LeBar (2013, 2014) takes a similar tack in attempting to incorporate Kantian and post-Kantian insights into just demands on the treatment of others into an Aristotelian virtue framework. On his view, there is no way to specify the contents of the demands of justice, or to spell out its norms, independently of the wider possession and exercise of the virtues, including the virtue of practical wisdom. At the same time, what the virtuous and just person sees, in inhabiting a social world with equals in moral standing, are the norms which have become associated with the liberal conception: the standing to obligate others and hold them accountable, for example.
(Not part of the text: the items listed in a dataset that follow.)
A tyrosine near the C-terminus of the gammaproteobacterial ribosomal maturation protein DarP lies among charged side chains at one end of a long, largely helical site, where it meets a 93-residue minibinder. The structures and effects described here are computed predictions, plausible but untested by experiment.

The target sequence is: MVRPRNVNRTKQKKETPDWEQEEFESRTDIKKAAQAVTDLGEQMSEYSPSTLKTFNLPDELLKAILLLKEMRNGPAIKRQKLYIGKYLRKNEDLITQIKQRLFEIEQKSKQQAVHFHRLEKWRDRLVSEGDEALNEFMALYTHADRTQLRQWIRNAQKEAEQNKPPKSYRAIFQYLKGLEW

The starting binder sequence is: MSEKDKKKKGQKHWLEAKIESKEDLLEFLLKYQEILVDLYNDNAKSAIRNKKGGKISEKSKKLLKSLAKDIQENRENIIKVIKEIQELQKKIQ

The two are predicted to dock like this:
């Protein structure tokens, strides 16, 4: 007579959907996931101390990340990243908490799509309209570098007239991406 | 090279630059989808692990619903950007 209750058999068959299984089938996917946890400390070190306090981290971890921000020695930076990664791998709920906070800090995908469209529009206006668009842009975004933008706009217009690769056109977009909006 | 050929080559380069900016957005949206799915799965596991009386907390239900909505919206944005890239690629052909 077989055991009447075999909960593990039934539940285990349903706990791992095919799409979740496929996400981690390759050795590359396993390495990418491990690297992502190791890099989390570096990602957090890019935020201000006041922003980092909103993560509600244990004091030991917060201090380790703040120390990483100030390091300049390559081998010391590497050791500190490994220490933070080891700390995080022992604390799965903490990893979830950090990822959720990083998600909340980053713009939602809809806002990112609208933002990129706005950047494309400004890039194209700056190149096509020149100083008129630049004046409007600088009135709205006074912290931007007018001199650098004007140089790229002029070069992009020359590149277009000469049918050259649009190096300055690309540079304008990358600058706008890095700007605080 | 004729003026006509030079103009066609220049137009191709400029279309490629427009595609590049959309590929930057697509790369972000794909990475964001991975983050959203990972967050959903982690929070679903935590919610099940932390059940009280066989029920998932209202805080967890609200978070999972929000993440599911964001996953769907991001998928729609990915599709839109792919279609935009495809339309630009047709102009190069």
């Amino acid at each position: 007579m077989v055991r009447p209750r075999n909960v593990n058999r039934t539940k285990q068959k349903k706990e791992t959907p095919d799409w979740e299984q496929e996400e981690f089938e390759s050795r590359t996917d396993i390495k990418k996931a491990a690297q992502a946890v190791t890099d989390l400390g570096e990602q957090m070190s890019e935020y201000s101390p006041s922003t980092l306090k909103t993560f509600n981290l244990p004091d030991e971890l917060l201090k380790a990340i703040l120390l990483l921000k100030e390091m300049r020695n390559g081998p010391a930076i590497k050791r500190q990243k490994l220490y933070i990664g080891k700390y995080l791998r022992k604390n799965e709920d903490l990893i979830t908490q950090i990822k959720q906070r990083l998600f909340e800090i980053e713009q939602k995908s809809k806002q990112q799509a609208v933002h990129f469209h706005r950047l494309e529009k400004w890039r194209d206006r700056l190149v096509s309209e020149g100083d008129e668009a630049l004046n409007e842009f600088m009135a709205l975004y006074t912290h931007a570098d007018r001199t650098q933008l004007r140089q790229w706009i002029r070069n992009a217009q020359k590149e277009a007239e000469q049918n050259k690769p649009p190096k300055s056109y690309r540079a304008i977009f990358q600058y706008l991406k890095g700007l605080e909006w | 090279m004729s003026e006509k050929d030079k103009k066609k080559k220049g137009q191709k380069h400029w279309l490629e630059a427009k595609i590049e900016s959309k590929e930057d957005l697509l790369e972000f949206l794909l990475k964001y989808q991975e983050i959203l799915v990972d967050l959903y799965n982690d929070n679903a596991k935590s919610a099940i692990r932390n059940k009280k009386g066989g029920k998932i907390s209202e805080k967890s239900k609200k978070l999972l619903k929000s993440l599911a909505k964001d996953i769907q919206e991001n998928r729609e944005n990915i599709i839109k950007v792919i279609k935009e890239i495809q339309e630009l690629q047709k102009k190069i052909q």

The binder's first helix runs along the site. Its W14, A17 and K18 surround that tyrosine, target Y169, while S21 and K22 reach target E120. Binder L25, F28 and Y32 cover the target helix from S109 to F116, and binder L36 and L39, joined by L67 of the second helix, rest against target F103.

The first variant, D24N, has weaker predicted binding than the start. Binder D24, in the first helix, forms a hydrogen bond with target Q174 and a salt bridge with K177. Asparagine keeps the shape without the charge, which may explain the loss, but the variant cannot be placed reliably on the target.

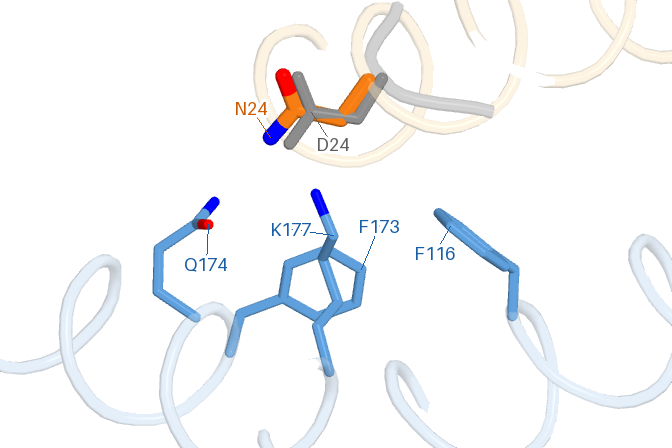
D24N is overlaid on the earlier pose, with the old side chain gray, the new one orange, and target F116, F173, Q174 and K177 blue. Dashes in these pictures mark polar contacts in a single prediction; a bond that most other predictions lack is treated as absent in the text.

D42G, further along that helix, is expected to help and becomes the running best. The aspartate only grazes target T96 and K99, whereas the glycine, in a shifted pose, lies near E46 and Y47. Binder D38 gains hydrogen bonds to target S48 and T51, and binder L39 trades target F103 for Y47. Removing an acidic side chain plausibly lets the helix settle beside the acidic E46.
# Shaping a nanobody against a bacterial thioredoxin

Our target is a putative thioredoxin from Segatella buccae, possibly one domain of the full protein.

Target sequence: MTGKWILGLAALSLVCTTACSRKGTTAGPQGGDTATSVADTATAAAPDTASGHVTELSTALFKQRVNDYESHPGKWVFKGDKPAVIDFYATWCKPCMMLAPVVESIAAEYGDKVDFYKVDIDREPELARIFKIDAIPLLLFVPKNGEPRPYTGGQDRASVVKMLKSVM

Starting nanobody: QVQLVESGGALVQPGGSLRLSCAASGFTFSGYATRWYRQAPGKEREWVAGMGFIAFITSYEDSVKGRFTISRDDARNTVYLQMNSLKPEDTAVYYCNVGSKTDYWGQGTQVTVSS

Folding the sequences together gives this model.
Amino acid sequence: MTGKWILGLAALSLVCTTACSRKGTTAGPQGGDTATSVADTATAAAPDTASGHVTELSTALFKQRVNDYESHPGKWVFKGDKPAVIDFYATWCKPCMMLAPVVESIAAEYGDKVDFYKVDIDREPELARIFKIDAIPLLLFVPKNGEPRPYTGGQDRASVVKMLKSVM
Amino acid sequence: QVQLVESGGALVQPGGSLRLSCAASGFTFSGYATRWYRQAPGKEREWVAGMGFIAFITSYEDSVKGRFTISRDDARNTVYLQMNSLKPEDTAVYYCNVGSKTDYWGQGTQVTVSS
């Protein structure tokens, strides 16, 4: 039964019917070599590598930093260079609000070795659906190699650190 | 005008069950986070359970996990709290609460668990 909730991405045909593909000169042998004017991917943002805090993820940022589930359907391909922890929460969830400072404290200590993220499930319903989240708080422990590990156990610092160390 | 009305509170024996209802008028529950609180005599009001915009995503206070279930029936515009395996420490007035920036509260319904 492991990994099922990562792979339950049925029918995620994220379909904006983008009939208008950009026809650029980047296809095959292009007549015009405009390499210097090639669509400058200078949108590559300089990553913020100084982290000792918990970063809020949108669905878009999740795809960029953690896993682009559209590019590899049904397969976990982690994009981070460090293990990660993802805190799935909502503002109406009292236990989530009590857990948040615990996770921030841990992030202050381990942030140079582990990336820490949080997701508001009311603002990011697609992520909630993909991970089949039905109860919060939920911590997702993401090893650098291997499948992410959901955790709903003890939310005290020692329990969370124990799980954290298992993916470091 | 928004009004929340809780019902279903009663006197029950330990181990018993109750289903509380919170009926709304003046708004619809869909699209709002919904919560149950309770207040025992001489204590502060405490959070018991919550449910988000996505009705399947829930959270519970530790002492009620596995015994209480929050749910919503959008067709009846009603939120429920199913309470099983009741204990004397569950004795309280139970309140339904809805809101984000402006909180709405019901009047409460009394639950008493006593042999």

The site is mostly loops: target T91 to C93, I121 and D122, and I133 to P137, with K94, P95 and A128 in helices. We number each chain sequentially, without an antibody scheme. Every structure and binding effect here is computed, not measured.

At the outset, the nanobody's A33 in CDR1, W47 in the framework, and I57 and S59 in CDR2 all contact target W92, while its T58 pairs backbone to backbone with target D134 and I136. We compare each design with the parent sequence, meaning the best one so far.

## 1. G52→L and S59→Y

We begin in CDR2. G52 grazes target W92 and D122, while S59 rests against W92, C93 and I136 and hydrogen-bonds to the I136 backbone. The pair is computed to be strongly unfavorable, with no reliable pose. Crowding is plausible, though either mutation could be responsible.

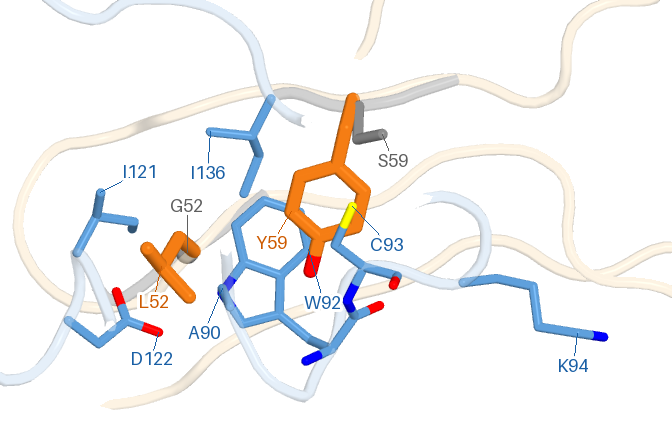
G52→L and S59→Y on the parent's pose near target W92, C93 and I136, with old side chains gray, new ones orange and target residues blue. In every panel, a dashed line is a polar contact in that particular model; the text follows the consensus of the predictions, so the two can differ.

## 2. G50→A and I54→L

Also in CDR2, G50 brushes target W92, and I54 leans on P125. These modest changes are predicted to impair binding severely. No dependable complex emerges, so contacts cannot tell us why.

Finally, all of these are Western treatments of an individual virtue of justice. May Sim (Sim 2007, 2018) makes the case that there are informative parallels between the Confucian treatment of the virtues (in particular, yi) and the virtue of justice as adumbrated in Plato and Aristotle.

6. Conclusion

There are many different conceptions of the virtue of justice, and only some of them are distinctively virtue ethical. Many non-virtual ethical approaches put forward theories of virtue, and what distinguishes them from virtue ethics is that the given theory of virtue comes later in the order of explanation, rather than itself serving as the basis for understanding (all of) morality. This is especially the case with justice, where (as we have seen) it is naturally tempting to account for the norms of justice first and derive an account of the virtue in light of those norms. The question of the priority of norms of justice or the virtue of justice is likely to continue to generate exploration and debate, as is the question of how our lives as social and political animals contributes to understanding the virtue of justice. These vexed questions have inspired a profusion of views and no doubt will continue to do so.